WHAT IS EXPECTED » This task calls for the lines below starting at the one containing "L54A beside target" and ending at the one containing "S6K laid onto", repeated exactly with both ends kept and pictures left out.

(Items from a data source)
------------------------------------

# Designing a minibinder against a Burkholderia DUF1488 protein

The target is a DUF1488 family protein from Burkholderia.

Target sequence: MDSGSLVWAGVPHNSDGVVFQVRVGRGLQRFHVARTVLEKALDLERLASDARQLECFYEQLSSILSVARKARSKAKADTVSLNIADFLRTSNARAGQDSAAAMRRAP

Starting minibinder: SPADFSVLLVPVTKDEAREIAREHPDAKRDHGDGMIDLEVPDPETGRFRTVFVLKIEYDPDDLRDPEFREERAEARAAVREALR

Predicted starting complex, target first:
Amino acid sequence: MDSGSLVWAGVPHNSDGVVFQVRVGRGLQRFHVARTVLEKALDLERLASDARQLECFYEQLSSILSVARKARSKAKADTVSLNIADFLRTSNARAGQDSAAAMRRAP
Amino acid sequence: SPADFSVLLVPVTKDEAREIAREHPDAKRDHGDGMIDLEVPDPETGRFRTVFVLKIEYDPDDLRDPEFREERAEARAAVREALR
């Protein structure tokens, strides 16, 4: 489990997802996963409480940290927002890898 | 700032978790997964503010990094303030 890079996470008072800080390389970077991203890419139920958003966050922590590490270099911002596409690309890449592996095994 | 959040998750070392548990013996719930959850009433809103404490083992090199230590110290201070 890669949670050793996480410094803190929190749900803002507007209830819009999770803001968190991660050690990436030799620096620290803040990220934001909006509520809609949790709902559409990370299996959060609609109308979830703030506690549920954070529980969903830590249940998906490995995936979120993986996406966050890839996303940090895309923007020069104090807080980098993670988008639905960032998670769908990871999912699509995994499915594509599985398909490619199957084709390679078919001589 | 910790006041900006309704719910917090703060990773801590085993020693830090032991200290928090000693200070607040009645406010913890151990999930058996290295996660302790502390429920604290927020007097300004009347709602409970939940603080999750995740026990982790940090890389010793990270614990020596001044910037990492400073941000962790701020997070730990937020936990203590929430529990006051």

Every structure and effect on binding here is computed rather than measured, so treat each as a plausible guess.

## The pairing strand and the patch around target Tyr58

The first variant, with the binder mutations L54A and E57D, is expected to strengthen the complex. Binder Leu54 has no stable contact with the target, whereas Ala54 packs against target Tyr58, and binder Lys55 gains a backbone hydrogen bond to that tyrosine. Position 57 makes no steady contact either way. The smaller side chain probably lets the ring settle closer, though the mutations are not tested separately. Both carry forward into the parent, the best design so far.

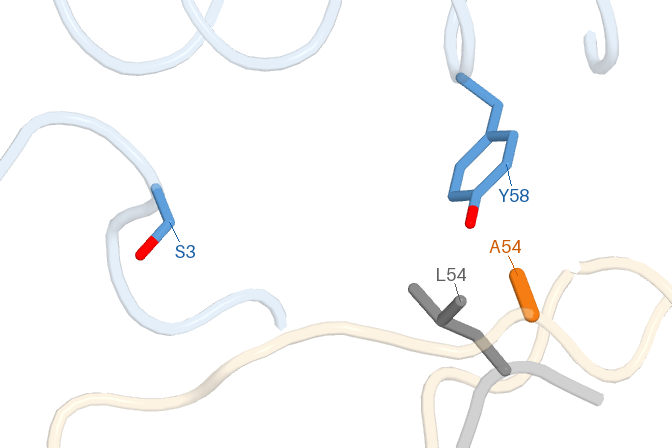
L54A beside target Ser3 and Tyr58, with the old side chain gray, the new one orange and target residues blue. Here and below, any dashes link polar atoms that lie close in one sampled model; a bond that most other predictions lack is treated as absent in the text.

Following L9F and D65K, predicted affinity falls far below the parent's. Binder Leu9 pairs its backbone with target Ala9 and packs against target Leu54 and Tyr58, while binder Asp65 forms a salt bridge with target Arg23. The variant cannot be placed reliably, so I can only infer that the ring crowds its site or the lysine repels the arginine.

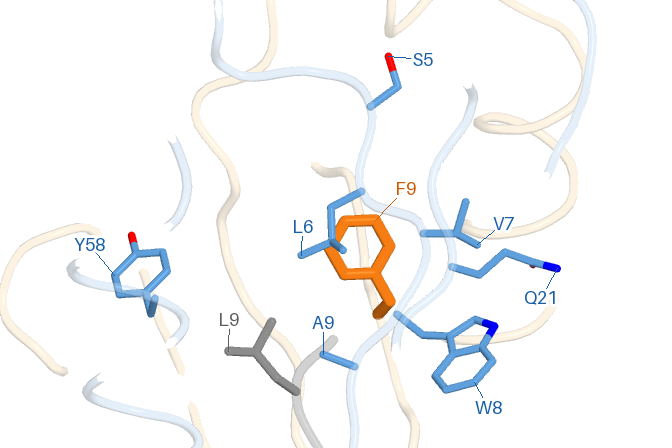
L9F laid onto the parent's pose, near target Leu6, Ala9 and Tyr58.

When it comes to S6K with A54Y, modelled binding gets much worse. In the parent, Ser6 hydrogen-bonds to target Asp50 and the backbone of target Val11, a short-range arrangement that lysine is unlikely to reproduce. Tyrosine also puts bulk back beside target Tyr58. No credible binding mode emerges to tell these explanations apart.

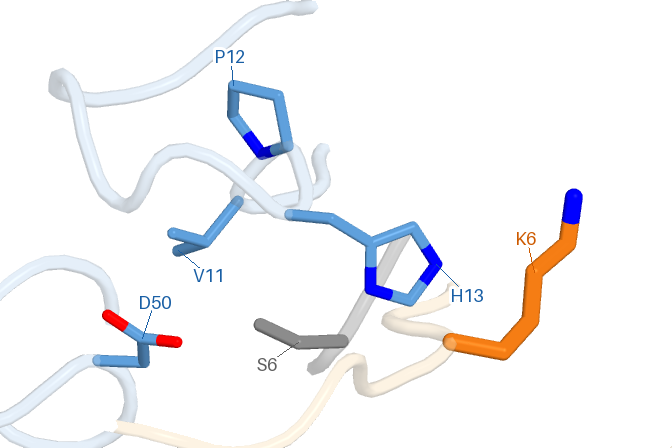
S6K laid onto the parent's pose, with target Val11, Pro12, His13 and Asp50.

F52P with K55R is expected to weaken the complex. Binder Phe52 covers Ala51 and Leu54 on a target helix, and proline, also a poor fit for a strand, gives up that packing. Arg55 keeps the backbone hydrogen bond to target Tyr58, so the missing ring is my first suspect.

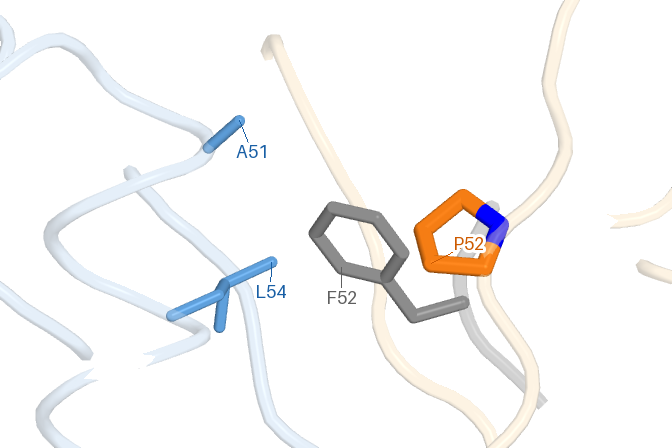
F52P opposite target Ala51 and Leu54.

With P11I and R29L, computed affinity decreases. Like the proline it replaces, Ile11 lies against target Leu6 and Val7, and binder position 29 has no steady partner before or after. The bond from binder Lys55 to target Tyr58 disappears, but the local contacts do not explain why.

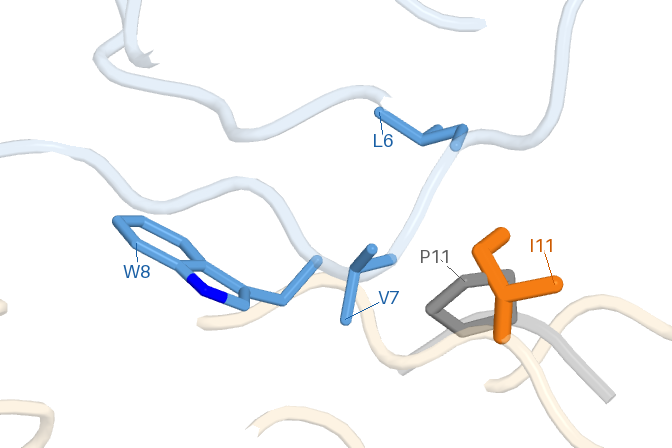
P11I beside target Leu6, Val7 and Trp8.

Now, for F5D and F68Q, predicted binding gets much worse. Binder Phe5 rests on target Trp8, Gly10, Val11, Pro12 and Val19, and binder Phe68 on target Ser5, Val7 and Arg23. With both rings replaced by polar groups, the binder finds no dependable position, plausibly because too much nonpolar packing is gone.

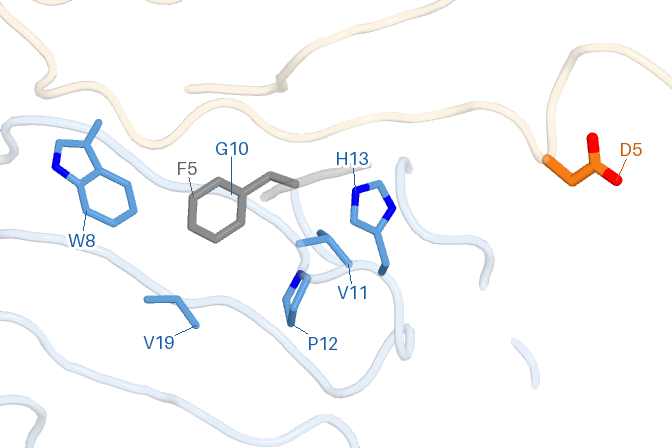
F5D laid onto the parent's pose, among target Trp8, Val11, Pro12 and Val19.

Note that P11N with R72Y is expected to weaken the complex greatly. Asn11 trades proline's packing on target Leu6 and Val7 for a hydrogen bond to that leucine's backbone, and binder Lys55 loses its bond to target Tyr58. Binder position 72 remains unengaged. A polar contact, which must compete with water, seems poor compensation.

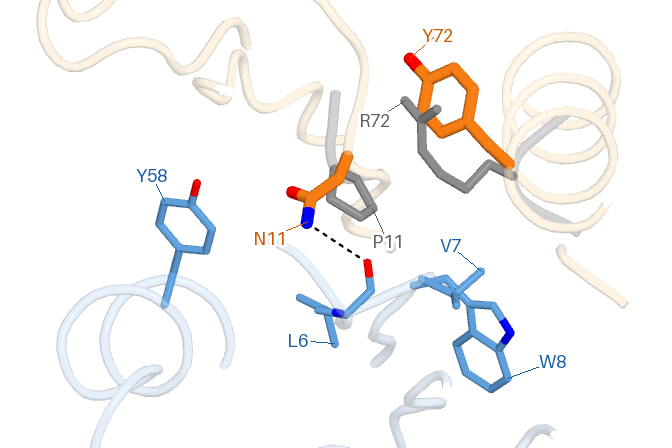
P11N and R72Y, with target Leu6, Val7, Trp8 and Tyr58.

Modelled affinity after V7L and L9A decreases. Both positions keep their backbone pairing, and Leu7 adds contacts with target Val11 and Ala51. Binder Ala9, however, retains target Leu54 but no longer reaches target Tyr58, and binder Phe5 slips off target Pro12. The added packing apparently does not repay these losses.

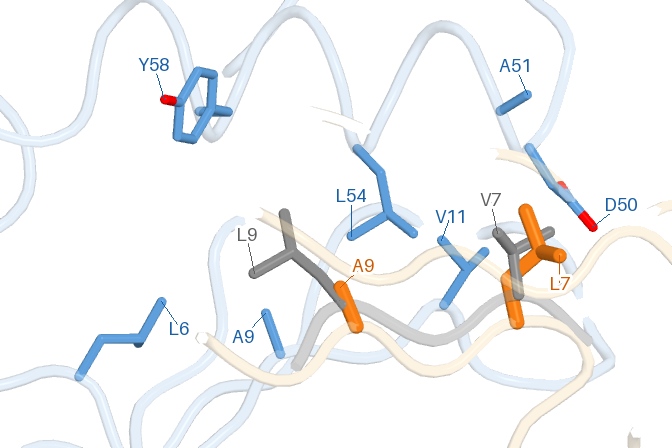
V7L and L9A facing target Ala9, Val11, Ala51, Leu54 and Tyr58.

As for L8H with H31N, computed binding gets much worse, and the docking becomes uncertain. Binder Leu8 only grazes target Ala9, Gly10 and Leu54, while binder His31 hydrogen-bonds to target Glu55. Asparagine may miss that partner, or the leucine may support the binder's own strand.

------------------------------------

EXERCISE OUTPUT »
L54A beside target Ser3 and Tyr58, with the old side chain gray, the new one orange and target residues blue. Here and below, any dashes link polar atoms that lie close in one sampled model; a bond that most other predictions lack is treated as absent in the text.

Following L9F and D65K, predicted affinity falls far below the parent's. Binder Leu9 pairs its backbone with target Ala9 and packs against target Leu54 and Tyr58, while binder Asp65 forms a salt bridge with target Arg23. The variant cannot be placed reliably, so I can only infer that the ring crowds its site or the lysine repels the arginine.

L9F laid onto the parent's pose, near target Leu6, Ala9 and Tyr58.

When it comes to S6K with A54Y, modelled binding gets much worse. In the parent, Ser6 hydrogen-bonds to target Asp50 and the backbone of target Val11, a short-range arrangement that lysine is unlikely to reproduce. Tyrosine also puts bulk back beside target Tyr58. No credible binding mode emerges to tell these explanations apart.

S6K laid onto the parent's pose, with target Val11, Pro12, His13 and Asp50.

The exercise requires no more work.